I have noticed that the act of dropping our cable television service did have an effect on how we watch television. We have become part of the catch-up viewing audience.  We love to watch shows consecutively, and love being able to re-watch previous episodes prior to watching the most recent episode of a television show.  Although we did cut the cord for 3 years, after those 3 years we began to realize that we were missing newer episodes of the shows that we had become interested in by viewing them only online.  Since then, we have subscribed to ATT U-Verse cable television service which allows us to have a good balance between immediate content and past content.  We can re-watch the previous episode to a series using internet content providers just before watching the latest episode being aired in real-time on the cable provider.

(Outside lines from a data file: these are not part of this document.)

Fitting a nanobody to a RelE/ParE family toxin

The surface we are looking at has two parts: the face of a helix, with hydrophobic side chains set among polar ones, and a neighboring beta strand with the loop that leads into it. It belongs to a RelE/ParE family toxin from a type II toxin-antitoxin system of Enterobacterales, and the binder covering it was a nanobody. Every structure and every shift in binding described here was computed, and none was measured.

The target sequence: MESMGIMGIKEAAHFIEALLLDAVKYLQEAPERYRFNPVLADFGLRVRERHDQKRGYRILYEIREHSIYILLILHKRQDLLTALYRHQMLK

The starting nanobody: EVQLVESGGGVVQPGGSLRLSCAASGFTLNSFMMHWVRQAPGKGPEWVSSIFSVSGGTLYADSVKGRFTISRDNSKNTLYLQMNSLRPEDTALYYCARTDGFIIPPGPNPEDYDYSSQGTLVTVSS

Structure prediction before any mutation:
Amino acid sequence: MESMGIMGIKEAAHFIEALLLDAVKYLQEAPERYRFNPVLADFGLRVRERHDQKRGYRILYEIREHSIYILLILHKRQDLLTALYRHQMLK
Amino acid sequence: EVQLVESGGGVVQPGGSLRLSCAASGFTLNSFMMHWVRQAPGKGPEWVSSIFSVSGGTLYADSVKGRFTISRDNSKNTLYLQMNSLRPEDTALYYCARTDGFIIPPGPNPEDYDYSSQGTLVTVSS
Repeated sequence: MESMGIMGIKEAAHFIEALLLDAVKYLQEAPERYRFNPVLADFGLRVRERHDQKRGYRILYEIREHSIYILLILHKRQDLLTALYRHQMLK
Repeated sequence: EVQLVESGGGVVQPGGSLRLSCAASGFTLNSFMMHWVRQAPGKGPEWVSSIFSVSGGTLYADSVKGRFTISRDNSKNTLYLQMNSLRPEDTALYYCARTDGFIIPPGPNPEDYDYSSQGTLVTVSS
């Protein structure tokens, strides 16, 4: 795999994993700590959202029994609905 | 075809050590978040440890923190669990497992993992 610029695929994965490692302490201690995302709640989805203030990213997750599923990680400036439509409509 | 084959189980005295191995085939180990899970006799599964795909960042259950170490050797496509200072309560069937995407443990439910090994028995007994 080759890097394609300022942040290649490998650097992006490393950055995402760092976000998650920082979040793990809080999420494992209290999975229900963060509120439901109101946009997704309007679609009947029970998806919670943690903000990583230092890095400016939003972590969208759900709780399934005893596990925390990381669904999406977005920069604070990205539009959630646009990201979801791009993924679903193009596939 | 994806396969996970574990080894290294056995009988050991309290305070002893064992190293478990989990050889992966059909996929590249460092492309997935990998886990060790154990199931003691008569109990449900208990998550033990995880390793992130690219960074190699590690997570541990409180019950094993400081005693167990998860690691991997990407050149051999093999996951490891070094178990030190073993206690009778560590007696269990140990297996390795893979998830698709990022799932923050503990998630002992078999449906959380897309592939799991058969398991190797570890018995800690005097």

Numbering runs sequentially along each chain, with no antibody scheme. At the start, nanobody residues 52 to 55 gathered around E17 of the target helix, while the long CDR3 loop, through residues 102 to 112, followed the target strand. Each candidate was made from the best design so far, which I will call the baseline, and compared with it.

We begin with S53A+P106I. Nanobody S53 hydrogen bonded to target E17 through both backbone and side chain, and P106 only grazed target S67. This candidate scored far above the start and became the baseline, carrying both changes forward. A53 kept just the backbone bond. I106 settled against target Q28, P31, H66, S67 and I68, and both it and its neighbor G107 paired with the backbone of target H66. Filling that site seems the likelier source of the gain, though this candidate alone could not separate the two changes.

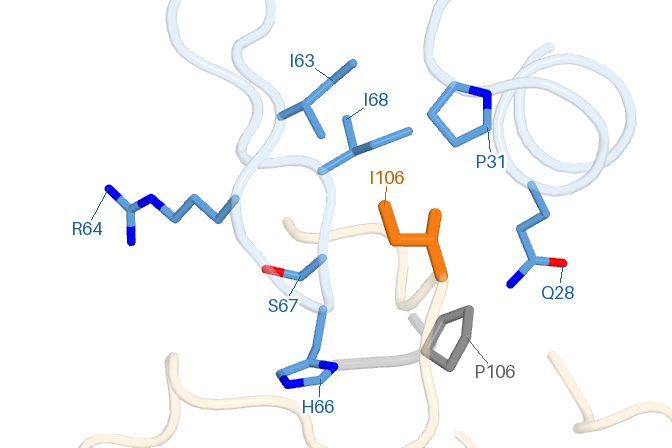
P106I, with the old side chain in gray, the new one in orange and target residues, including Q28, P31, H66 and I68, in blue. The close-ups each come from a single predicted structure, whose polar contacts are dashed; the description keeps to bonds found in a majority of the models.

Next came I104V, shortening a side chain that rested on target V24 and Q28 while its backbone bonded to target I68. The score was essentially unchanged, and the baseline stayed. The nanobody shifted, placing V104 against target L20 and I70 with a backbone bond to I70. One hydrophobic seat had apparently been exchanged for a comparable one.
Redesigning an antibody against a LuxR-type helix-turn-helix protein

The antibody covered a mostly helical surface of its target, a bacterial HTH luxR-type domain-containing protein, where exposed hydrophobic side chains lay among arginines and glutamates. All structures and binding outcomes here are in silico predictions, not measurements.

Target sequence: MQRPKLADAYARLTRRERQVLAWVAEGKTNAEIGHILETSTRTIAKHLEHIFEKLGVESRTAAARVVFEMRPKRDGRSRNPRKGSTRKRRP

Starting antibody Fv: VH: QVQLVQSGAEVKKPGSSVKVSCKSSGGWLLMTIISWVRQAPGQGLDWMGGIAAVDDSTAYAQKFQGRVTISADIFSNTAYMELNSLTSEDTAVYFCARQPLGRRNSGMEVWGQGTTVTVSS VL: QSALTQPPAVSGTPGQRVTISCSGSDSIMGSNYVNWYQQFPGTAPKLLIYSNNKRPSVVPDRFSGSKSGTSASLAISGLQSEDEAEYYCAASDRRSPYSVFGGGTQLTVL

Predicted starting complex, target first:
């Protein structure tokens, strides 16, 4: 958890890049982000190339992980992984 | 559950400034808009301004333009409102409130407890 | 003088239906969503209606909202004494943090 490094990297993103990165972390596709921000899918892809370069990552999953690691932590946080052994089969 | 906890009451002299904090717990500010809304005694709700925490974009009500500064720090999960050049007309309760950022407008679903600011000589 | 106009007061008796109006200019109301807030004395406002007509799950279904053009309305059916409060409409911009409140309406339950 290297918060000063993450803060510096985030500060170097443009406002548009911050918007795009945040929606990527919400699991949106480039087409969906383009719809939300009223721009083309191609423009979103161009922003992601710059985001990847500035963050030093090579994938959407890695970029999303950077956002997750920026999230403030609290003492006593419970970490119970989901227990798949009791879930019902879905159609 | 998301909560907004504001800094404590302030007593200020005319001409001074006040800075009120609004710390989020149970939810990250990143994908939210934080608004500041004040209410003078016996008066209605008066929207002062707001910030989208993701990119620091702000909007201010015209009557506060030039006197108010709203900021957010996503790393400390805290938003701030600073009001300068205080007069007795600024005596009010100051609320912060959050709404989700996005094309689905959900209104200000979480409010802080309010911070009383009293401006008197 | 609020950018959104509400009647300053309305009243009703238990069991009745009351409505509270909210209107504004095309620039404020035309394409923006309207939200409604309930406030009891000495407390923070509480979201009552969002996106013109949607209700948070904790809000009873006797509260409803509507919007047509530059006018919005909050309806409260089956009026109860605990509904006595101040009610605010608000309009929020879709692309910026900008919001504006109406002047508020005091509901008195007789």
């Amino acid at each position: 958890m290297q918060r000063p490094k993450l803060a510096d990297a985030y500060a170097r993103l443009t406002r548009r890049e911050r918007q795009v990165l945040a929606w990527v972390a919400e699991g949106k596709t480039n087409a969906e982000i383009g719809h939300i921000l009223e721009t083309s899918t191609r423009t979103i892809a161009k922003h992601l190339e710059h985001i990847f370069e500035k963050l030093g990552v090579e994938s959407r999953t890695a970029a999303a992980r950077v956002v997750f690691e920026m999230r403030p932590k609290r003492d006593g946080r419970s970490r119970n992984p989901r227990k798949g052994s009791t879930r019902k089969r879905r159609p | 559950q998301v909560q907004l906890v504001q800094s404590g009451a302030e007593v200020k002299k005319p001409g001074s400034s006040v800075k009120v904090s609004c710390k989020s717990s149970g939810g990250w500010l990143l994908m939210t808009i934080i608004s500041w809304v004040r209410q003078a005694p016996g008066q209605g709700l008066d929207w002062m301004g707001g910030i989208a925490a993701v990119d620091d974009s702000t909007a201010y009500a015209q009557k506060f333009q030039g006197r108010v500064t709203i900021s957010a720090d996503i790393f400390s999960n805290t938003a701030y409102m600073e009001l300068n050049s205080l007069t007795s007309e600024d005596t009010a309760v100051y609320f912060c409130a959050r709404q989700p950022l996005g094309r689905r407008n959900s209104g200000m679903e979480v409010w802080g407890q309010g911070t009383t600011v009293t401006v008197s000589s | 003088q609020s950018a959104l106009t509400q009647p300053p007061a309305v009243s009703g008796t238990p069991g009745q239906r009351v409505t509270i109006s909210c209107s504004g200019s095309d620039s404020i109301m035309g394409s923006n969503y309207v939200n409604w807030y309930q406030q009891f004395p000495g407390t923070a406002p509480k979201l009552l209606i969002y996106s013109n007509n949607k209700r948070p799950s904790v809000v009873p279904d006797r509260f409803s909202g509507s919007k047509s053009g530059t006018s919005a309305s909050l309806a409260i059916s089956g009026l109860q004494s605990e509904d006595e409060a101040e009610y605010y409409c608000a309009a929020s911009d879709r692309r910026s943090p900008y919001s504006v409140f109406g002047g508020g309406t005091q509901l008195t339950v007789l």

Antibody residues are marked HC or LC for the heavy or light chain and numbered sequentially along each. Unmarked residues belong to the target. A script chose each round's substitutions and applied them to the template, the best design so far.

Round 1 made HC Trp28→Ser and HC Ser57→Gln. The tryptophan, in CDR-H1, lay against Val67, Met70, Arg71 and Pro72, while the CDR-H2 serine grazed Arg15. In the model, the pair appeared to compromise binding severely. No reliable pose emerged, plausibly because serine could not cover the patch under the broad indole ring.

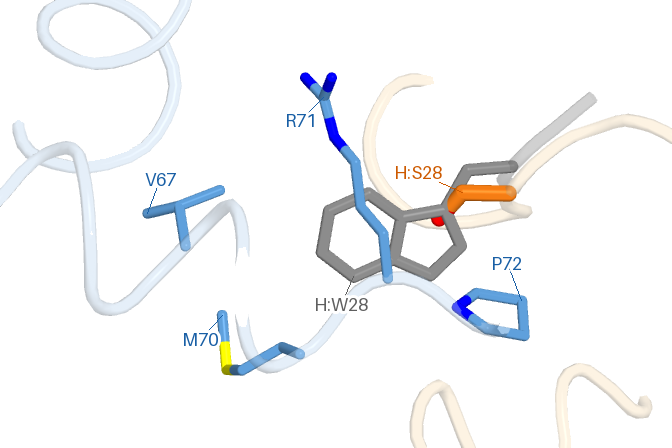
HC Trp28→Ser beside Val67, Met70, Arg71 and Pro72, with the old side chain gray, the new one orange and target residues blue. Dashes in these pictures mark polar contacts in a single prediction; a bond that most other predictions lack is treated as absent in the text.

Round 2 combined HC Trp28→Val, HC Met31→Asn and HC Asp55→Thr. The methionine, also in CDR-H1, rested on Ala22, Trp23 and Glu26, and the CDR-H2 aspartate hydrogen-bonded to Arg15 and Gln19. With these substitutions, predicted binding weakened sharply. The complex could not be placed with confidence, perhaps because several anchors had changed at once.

I believe that cable service providers should revise their business models to become online content providers paid for with a subscription.  This would allow customers to log into their feed anywhere at any time and watch the shows broadcast in real-time.  All they would need to do is alter the boxes they put into houses today to feed online content, or sell televisions with a modem built in that can connect to the internet.  I feel that their reluctance to move in this direction has a direct link to the service area models in practice today.  For as long as I can remember cable service has been divided into areas, much like telephone companies and electric companies, in an effort to keep one company from creating a monopoly on too large of an area.  If they move to online streaming this would open their services to more competition since the choice would be in the hands of the consumer. If all of the content available on cable was offered to me as an internet service, I would have the option of choosing from more than just the 2 or 3 providers that I can only choose from now.  In my neighborhood the only companies I can choose from are ATT U-Verse, Comcast, and Direct TV.  If all of the service providers across the country were made available to me online, I would have a much better set of options to choose from.  The first company to move in this direction will become the leader in television content provider services and I hope that one day this is the direction the industry will move, since I would directly benefit from the competition.   The competition would serve to create better services and pricing for the end consumer.

Engler, C. (2011, January 20). The truth about TV ratings, online viewing and sci-fi shows. Blastr.
Braun, J.A. (Forthcoming.). Going over the top: Online television distribution as socio-techical system.Communication, Culture & Critique.
Newman, M. Z. (2012). Free TV: File-sharing and the value of television. Television & New Media 13(6), 463–479.